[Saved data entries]

________________

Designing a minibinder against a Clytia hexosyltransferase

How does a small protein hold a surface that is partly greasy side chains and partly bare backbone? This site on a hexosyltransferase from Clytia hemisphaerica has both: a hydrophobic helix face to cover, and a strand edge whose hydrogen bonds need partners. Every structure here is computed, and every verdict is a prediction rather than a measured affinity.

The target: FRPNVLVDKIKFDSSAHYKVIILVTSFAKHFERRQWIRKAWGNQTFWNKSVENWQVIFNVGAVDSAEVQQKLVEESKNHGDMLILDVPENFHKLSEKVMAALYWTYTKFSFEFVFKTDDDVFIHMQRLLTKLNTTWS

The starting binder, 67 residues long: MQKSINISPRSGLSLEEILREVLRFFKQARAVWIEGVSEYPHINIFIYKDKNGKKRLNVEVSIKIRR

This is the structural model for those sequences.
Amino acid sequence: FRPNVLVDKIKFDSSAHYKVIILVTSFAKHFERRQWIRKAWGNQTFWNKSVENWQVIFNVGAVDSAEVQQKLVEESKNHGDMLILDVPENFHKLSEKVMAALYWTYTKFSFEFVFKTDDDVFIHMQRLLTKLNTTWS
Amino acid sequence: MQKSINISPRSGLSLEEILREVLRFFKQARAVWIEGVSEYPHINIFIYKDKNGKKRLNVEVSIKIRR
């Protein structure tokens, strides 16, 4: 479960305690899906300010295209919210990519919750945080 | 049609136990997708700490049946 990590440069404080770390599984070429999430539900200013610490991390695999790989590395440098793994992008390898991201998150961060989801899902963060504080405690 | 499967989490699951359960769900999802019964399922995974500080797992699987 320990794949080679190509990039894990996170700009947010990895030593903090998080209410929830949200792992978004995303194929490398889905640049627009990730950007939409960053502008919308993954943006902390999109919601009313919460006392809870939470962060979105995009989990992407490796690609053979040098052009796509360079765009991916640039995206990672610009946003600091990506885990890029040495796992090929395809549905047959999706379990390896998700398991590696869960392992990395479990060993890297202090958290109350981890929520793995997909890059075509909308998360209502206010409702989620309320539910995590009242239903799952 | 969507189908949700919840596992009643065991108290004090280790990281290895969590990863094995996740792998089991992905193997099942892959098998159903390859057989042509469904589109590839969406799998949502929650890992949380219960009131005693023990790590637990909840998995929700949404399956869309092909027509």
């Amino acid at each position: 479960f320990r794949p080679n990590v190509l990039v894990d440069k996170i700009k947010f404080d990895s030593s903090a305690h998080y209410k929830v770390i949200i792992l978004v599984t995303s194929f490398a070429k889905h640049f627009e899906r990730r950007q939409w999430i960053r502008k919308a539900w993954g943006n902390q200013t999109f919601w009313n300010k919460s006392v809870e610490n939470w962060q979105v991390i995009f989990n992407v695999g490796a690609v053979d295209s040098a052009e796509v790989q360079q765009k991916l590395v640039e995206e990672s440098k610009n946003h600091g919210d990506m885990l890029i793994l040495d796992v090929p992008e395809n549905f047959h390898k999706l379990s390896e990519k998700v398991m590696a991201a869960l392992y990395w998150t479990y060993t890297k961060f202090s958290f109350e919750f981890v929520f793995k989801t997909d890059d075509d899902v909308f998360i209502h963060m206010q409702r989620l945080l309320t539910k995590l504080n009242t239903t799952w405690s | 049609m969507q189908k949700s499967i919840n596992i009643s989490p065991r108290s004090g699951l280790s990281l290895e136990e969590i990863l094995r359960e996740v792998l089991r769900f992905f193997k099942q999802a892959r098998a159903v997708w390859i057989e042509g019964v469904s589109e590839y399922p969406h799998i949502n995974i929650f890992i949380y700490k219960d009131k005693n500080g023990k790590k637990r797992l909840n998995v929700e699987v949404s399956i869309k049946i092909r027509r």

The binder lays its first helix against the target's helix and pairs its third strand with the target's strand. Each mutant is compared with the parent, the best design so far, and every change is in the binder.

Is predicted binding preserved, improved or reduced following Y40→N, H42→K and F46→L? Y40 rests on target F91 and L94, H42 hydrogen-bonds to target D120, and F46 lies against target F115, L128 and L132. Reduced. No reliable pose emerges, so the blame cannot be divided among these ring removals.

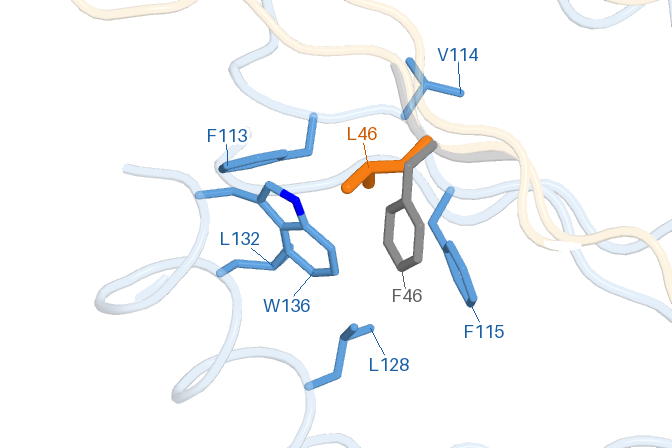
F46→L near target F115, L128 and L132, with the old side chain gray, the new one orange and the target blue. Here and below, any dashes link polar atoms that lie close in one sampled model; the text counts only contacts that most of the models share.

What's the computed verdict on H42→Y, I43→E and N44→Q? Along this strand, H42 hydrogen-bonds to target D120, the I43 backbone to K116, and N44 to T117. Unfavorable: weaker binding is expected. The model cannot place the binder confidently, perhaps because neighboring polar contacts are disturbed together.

________________

- Work required
The records above should be written out exactly, and the images dropped.

- Task output
Designing a minibinder against a Clytia hexosyltransferase

How does a small protein hold a surface that is partly greasy side chains and partly bare backbone? This site on a hexosyltransferase from Clytia hemisphaerica has both: a hydrophobic helix face to cover, and a strand edge whose hydrogen bonds need partners. Every structure here is computed, and every verdict is a prediction rather than a measured affinity.

The target: FRPNVLVDKIKFDSSAHYKVIILVTSFAKHFERRQWIRKAWGNQTFWNKSVENWQVIFNVGAVDSAEVQQKLVEESKNHGDMLILDVPENFHKLSEKVMAALYWTYTKFSFEFVFKTDDDVFIHMQRLLTKLNTTWS

The starting binder, 67 residues long: MQKSINISPRSGLSLEEILREVLRFFKQARAVWIEGVSEYPHINIFIYKDKNGKKRLNVEVSIKIRR

This is the structural model for those sequences.
Amino acid sequence: FRPNVLVDKIKFDSSAHYKVIILVTSFAKHFERRQWIRKAWGNQTFWNKSVENWQVIFNVGAVDSAEVQQKLVEESKNHGDMLILDVPENFHKLSEKVMAALYWTYTKFSFEFVFKTDDDVFIHMQRLLTKLNTTWS
Amino acid sequence: MQKSINISPRSGLSLEEILREVLRFFKQARAVWIEGVSEYPHINIFIYKDKNGKKRLNVEVSIKIRR
């Protein structure tokens, strides 16, 4: 479960305690899906300010295209919210990519919750945080 | 049609136990997708700490049946 990590440069404080770390599984070429999430539900200013610490991390695999790989590395440098793994992008390898991201998150961060989801899902963060504080405690 | 499967989490699951359960769900999802019964399922995974500080797992699987 320990794949080679190509990039894990996170700009947010990895030593903090998080209410929830949200792992978004995303194929490398889905640049627009990730950007939409960053502008919308993954943006902390999109919601009313919460006392809870939470962060979105995009989990992407490796690609053979040098052009796509360079765009991916640039995206990672610009946003600091990506885990890029040495796992090929395809549905047959999706379990390896998700398991590696869960392992990395479990060993890297202090958290109350981890929520793995997909890059075509909308998360209502206010409702989620309320539910995590009242239903799952 | 969507189908949700919840596992009643065991108290004090280790990281290895969590990863094995996740792998089991992905193997099942892959098998159903390859057989042509469904589109590839969406799998949502929650890992949380219960009131005693023990790590637990909840998995929700949404399956869309092909027509």
């Amino acid at each position: 479960f320990r794949p080679n990590v190509l990039v894990d440069k996170i700009k947010f404080d990895s030593s903090a305690h998080y209410k929830v770390i949200i792992l978004v599984t995303s194929f490398a070429k889905h640049f627009e899906r990730r950007q939409w999430i960053r502008k919308a539900w993954g943006n902390q200013t999109f919601w009313n300010k919460s006392v809870e610490n939470w962060q979105v991390i995009f989990n992407v695999g490796a690609v053979d295209s040098a052009e796509v790989q360079q765009k991916l590395v640039e995206e990672s440098k610009n946003h600091g919210d990506m885990l890029i793994l040495d796992v090929p992008e395809n549905f047959h390898k999706l379990s390896e990519k998700v398991m590696a991201a869960l392992y990395w998150t479990y060993t890297k961060f202090s958290f109350e919750f981890v929520f793995k989801t997909d890059d075509d899902v909308f998360i209502h963060m206010q409702r989620l945080l309320t539910k995590l504080n009242t239903t799952w405690s | 049609m969507q189908k949700s499967i919840n596992i009643s989490p065991r108290s004090g699951l280790s990281l290895e136990e969590i990863l094995r359960e996740v792998l089991r769900f992905f193997k099942q999802a892959r098998a159903v997708w390859i057989e042509g019964v469904s589109e590839y399922p969406h799998i949502n995974i929650f890992i949380y700490k219960d009131k005693n500080g023990k790590k637990r797992l909840n998995v929700e699987v949404s399956i869309k049946i092909r027509r």

The binder lays its first helix against the target's helix and pairs its third strand with the target's strand. Each mutant is compared with the parent, the best design so far, and every change is in the binder.

Is predicted binding preserved, improved or reduced following Y40→N, H42→K and F46→L? Y40 rests on target F91 and L94, H42 hydrogen-bonds to target D120, and F46 lies against target F115, L128 and L132. Reduced. No reliable pose emerges, so the blame cannot be divided among these ring removals.

F46→L near target F115, L128 and L132, with the old side chain gray, the new one orange and the target blue. Here and below, any dashes link polar atoms that lie close in one sampled model; the text counts only contacts that most of the models share.

What's the computed verdict on H42→Y, I43→E and N44→Q? Along this strand, H42 hydrogen-bonds to target D120, the I43 backbone to K116, and N44 to T117. Unfavorable: weaker binding is expected. The model cannot place the binder confidently, perhaps because neighboring polar contacts are disturbed together.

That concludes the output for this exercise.